Pioneered by U.K.-based Torotrak plc and developed as the kinetic energy recovery system (KERS) with transmission specialist Xtrac Ltd. and engineering firm Flybrid Systems LLP, KERS technology will be introduced on nearly all F1 cars in 2009 as a means to make the high-profile motorsport more environmentally friendly, as well as more relevant to production vehicles.

Whereas traditional hybrid-electric vehicles rely on advanced nickel-metal-hydride or lithium-ion batteries to store and distribute recouped energy from regenerative braking, KERS uses a mechanical approach to rapidly capture and deploy a vehicle's kinetic motion with a rotating engine-flywheel device.

While development of the racing version will continue throughout the year, Torotrak and its partners, along with Ford Motor Co., Ricardo plc and Prodrive Ltd., are joining a consortium led by Jaguar Cars Ltd. to explore the mechanical hybrid's potential in a premium-segment passenger car.

The collaboration is being funded by the U.K.'s Technology Strategy Board and Department of Transport through the Low-Carbon Vehicles Innovation Platform, which is investing in 16 new research, development and demonstration programs aimed at accelerating the introduction of more-efficient, low-carbon transportation technologies.
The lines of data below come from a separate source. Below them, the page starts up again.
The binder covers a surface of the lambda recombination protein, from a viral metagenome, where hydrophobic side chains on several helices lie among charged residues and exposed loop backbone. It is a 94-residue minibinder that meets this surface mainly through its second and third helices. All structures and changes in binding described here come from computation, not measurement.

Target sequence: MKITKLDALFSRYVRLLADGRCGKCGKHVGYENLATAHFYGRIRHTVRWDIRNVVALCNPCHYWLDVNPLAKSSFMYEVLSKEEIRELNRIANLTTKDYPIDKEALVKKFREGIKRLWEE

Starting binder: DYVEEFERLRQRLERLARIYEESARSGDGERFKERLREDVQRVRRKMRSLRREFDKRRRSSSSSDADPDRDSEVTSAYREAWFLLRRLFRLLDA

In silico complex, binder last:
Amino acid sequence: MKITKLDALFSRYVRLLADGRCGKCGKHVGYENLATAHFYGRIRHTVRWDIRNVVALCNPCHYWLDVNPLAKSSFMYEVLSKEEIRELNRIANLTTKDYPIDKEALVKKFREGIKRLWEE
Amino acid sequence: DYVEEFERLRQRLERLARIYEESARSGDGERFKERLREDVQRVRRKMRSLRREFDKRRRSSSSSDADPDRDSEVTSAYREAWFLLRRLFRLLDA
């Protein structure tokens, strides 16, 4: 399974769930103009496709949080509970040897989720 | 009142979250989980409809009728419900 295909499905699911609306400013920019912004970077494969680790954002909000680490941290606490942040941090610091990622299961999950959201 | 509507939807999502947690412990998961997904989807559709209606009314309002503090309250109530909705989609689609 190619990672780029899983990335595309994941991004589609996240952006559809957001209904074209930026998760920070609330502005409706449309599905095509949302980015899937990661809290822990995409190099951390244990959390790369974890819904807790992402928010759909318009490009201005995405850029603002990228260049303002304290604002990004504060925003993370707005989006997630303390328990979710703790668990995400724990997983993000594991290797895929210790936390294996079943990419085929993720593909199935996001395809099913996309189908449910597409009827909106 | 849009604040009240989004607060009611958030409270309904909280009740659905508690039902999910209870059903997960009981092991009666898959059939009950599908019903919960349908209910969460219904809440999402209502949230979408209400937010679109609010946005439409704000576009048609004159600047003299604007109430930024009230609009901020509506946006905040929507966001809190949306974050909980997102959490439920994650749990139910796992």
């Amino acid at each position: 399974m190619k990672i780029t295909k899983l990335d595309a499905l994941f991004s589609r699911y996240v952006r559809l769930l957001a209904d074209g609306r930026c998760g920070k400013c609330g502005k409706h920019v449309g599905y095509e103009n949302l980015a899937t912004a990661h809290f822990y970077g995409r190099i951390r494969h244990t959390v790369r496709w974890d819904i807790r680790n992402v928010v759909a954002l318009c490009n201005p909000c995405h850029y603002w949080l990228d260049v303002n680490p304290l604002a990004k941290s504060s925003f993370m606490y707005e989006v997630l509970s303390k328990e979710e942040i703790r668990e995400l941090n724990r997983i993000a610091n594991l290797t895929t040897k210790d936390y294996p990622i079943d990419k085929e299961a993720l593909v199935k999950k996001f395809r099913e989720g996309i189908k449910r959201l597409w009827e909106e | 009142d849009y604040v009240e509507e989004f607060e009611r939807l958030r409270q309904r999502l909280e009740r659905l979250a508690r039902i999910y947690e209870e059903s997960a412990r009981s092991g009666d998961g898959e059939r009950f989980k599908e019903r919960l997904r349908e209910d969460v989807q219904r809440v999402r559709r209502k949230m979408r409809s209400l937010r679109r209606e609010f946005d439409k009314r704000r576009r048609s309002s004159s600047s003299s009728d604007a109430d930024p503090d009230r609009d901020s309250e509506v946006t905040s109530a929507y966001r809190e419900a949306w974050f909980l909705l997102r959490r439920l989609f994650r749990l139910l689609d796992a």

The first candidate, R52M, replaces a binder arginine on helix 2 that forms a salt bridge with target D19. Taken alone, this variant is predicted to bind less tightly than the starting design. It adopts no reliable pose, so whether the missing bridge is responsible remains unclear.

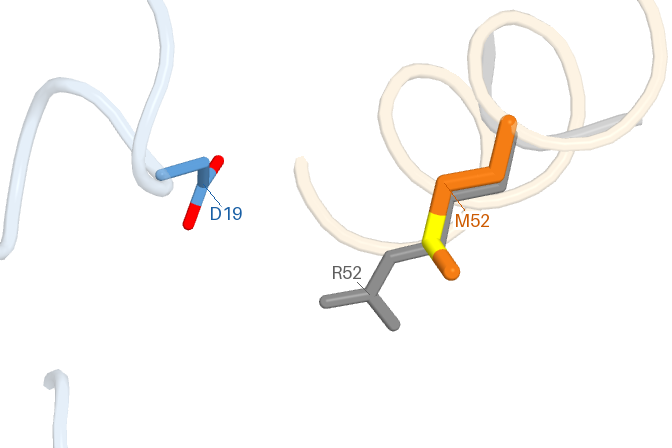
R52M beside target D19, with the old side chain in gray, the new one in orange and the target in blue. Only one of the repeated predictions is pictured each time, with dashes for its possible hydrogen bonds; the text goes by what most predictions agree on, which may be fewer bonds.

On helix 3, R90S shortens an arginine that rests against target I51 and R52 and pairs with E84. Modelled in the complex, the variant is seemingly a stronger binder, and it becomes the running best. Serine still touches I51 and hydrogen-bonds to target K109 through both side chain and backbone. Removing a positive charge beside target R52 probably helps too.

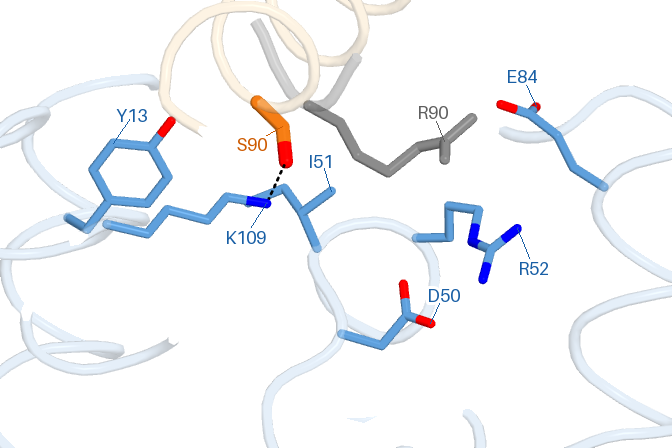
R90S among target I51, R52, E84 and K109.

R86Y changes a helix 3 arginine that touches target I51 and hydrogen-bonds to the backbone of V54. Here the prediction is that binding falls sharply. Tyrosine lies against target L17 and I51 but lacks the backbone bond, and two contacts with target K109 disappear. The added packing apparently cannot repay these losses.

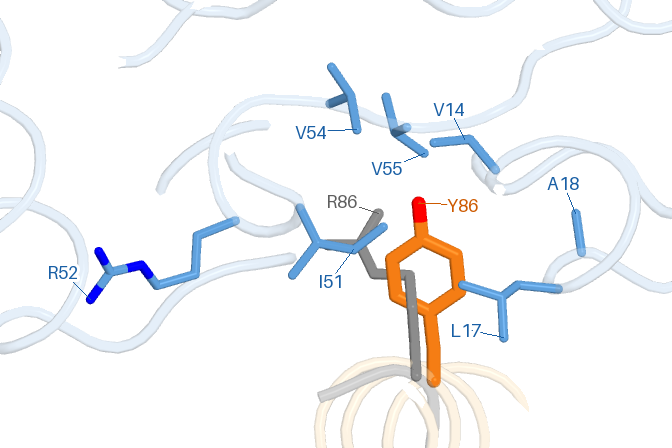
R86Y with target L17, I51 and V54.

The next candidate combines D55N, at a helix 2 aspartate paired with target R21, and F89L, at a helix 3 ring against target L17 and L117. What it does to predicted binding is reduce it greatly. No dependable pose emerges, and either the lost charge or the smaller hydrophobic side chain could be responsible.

Torotrak will provide analysis and design background related to the variable-drive element of KERS, including supplying other project members with access to intellectual property surrounding the development of the system, the company says.

Although racing and production-car applications likely will vary in cost and size, both will share considerable similarities in design and function.

For F1 applications, the 11-lb. (5-kg) KERS flywheel measures 7.9 ins. (20 cm) in diameter and 3.9 ins. (10 cm) wide and is mated to Torotrak's torodial traction-drive variator, which operates as a separate continuously variable transmission sandwiched between the engine and transaxle.

A separate clutch blends the additional power into the driveline, with the system tuned to store and reapply 400 kilojoules of energy per lap. Metered to deliver a maximum of 80 hp, this on-demand boost likely will take the form of a “push to pass” feature that will allow 7-second bursts of acceleration for overtaking.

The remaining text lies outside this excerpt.